Retour sur les faits : A la mi-janvier, les autorités britanniques découvrent que des plats préparés et des hamburgers réalisés avec de la viande provenant d’usines en Irlande et au Royaume-Uni contiennent de la viande de cheval dans de fortes proportions (60% à 75%). Jusqu’à 10 millions de hamburgers surgelés sont retirés par des grandes chaînes de supermarchés (Tesco, Lidl, Aldi, Iceland…). Impliqué dans le scandale, Burger King nie les faits puis finit par reconnaître que ses hamburgers ont aussi contenu de la viande de cheval
Trois semaines plus tard, l’affaire s’est élargie. La France et la Suède découvrent que des produits surgelés de la marque Findus tels que des lasagnes ou d’autres produits à base de bœuf (moussaka, hachis parmentier) contiennent jusqu’à 100% de viande de cheval. Auchan, Casino, Carrefour, Cora, Monoprix, Picard… interrompent la commercialisation de ces produits « du fait d’une non-conformité d’étiquetage quant à la nature de la viande».
Désormais, le scandale est à l’échelle européenne, la fraude semble être organisée à une vaste échelle.
Des circuits opaques
Le seul exemple du circuit des produits Findus (marque d’origine suédoise) donne le tournis. Les plats Findus distribués en France sont fabriqués le fabricant français Comigel dans son usine de Capellen, au Luxembourg. Comigel achète la viande transformée au négociant Spanghero, implanté à Castelnaudary (Aude). La viande achetée par Spanghero provient d’un abattoir roumain, mais ce type de transactions semble impliquer des traders de différentes nationalités (Chypre, Pays-Bas…).
Or, selon le président de Findus Nordic, Jari Latvanen, le contrat avec Comigel spécifiait que la viande devait venir de France, d’Allemagne ou d’Autriche.
Dans de tels entrelacs du négoce, que signifie encore le principe sacro-saint de traçabilité brandi par toute l’industrie de la viande comme la protection absolue du consommateur ? Selon certains professionnels, la traçabilité sur un ingrédient comme le minerais (le composant de viande utilisée dans les plats préparés) n’est pas effective. Dès lors, le tour de passe-passe d’une viande de cheval soit-disant viande de boeuf devient très aisée.
Des fraudes récurrentes
Les filières de la viande sont parmi les plus exposées à des tromperies graves. Récemment, la Suède a découvert qu’une centaine de tonnes de viande de porc avaient été teintées et commercialisées comme du filet de bœuf ! Fin 2010, ce sont plusieurs milliers de fermes en Allemagne qui fermaient après que l’on ait découvert que les poules avaient été nourries avec des graisses frelatées d’origine industrielle. Sans être qualifiable de fraude, l’affaire de la vache folle (1996-1998) et de l’encéphalite spongiforme bovine (ESB) a révélé les excès liés à une recherche effrénée de rentabilité.
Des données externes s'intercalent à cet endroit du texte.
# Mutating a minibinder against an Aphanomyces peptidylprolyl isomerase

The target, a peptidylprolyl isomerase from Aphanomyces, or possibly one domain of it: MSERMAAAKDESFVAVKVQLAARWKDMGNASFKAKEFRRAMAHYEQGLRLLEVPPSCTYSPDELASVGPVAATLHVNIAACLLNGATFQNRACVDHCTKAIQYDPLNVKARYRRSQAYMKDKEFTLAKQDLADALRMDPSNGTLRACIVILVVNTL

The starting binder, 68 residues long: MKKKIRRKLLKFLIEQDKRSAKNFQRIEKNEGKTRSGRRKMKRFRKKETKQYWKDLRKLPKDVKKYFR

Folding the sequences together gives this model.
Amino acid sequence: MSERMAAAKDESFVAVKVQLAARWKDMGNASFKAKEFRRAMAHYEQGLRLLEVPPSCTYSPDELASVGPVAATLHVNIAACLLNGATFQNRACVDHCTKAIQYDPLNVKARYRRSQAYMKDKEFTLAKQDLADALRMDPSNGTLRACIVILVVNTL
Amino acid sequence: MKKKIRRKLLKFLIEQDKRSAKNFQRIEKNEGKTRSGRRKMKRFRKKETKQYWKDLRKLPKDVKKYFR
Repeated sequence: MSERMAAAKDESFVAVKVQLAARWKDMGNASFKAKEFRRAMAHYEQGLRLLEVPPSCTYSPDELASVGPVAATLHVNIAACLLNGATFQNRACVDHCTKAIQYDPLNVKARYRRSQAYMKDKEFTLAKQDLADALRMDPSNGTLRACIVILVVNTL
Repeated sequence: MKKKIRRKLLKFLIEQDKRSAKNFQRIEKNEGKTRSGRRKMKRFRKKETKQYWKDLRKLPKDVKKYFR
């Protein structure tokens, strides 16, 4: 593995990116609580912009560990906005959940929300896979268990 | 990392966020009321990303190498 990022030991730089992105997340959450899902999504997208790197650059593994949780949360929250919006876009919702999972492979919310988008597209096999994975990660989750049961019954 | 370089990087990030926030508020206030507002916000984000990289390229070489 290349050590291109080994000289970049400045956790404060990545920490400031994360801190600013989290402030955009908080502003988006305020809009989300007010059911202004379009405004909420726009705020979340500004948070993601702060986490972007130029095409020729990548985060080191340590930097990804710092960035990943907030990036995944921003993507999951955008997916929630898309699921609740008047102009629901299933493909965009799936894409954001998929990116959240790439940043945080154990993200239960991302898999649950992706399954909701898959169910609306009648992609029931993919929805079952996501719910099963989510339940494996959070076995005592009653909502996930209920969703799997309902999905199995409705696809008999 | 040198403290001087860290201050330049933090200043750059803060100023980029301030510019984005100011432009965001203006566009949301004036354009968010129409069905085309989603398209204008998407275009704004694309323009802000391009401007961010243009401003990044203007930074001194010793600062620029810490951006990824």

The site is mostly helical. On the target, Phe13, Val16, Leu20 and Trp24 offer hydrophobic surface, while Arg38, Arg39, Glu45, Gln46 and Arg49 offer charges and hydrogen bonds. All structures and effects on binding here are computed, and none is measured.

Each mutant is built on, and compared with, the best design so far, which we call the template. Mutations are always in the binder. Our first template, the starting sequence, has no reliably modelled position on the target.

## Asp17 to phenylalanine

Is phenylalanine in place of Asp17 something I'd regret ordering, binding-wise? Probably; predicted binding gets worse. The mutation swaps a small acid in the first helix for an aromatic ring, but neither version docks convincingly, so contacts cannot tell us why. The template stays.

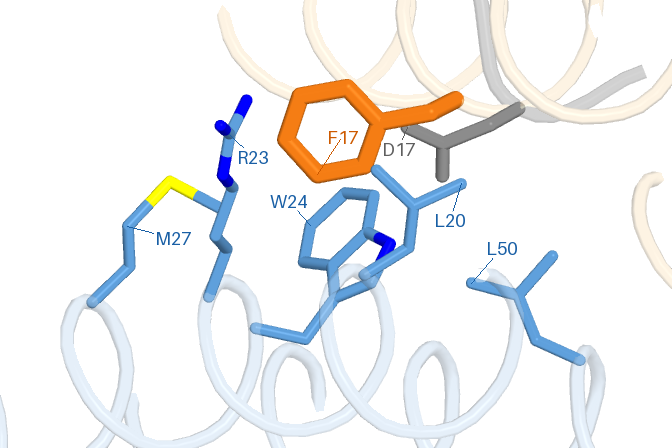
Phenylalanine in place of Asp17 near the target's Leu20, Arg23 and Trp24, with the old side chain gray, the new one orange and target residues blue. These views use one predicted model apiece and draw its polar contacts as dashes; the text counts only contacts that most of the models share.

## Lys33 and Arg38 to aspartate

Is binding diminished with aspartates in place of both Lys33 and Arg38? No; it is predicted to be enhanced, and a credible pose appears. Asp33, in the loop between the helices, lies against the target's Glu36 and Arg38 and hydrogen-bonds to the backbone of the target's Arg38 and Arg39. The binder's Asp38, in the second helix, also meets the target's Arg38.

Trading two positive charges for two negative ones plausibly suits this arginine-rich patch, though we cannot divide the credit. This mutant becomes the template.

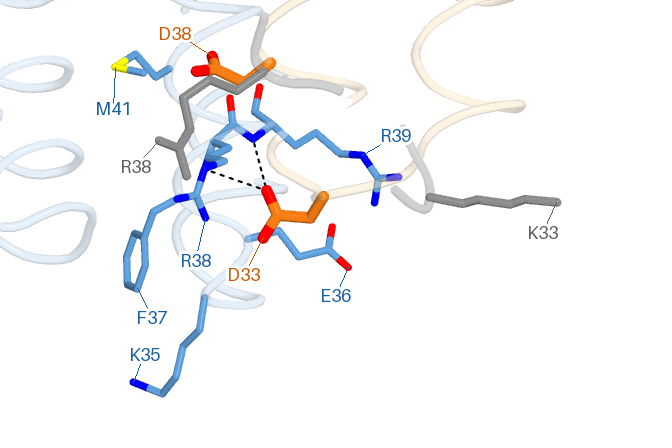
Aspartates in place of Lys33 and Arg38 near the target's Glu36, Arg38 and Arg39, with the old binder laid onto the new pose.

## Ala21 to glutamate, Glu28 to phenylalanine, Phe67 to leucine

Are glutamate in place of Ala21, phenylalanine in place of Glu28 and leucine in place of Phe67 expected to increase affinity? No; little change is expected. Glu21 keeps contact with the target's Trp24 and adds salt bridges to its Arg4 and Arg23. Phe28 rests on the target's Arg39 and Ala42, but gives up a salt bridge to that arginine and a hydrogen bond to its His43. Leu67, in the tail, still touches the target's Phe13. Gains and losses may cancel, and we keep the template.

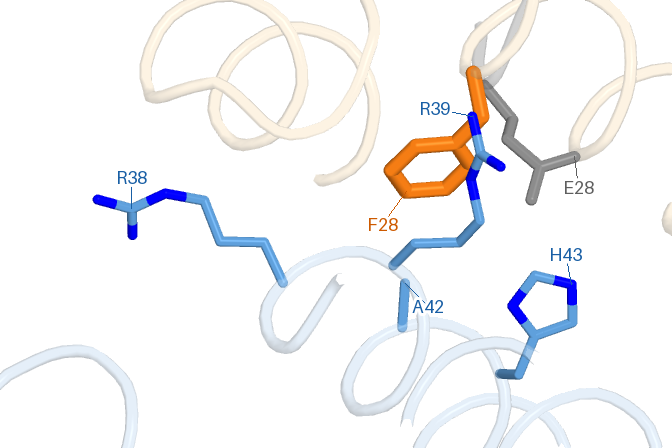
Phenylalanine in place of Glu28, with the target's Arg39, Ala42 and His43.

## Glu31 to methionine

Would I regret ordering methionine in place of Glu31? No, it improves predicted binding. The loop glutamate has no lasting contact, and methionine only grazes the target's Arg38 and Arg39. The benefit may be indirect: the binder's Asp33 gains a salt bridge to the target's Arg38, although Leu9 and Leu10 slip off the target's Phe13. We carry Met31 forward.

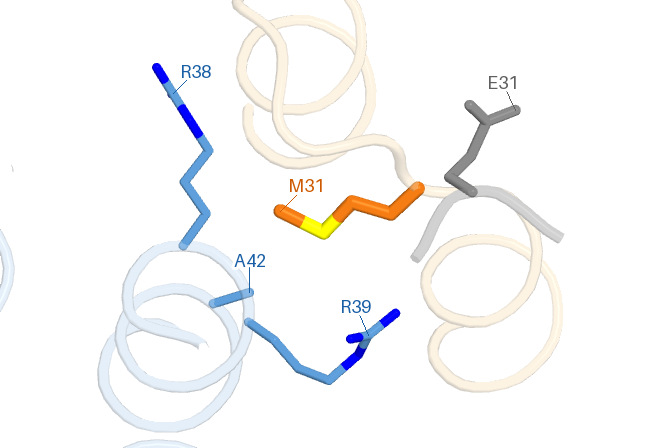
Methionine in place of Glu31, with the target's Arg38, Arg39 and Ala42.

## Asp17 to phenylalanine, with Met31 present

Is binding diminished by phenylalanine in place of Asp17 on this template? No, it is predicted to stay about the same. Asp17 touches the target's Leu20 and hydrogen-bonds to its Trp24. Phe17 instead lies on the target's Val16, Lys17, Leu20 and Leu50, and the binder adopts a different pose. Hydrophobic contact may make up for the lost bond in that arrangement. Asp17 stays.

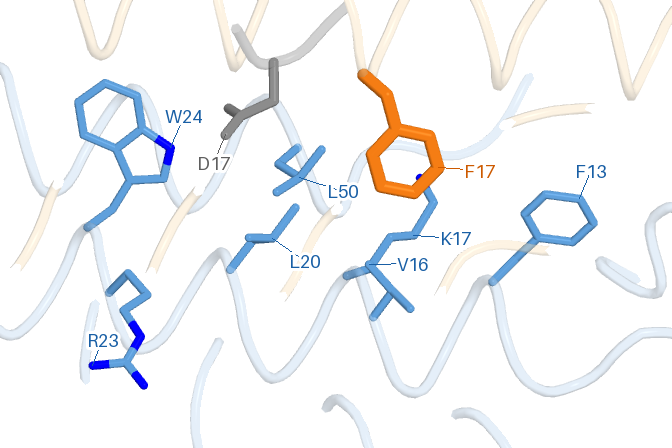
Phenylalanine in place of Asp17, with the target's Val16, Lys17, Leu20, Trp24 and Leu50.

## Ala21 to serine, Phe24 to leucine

Le grand public a découvert l’usage pour le moins troublant des farines animales (carcasses de bovins) dans l’alimentation du bétail, mais aussi des poulets et des poissons d’élevage.
L’affaire des lasagnes et hamburgers de cheval, ajoutée à une longue liste de fraudes majeures, ne peut que rappeler l’importance cruciale des contrôles publics, réalisés en France par la direction générale de la concurrence, de la consommation et de la répression des fraudes (DGCCRF) et des services vétérinaires. Reste à savoir si ces services ont encore les moyens de remplir leurs missions dans une économie de plus en plus complexe et de moins en moins transparente.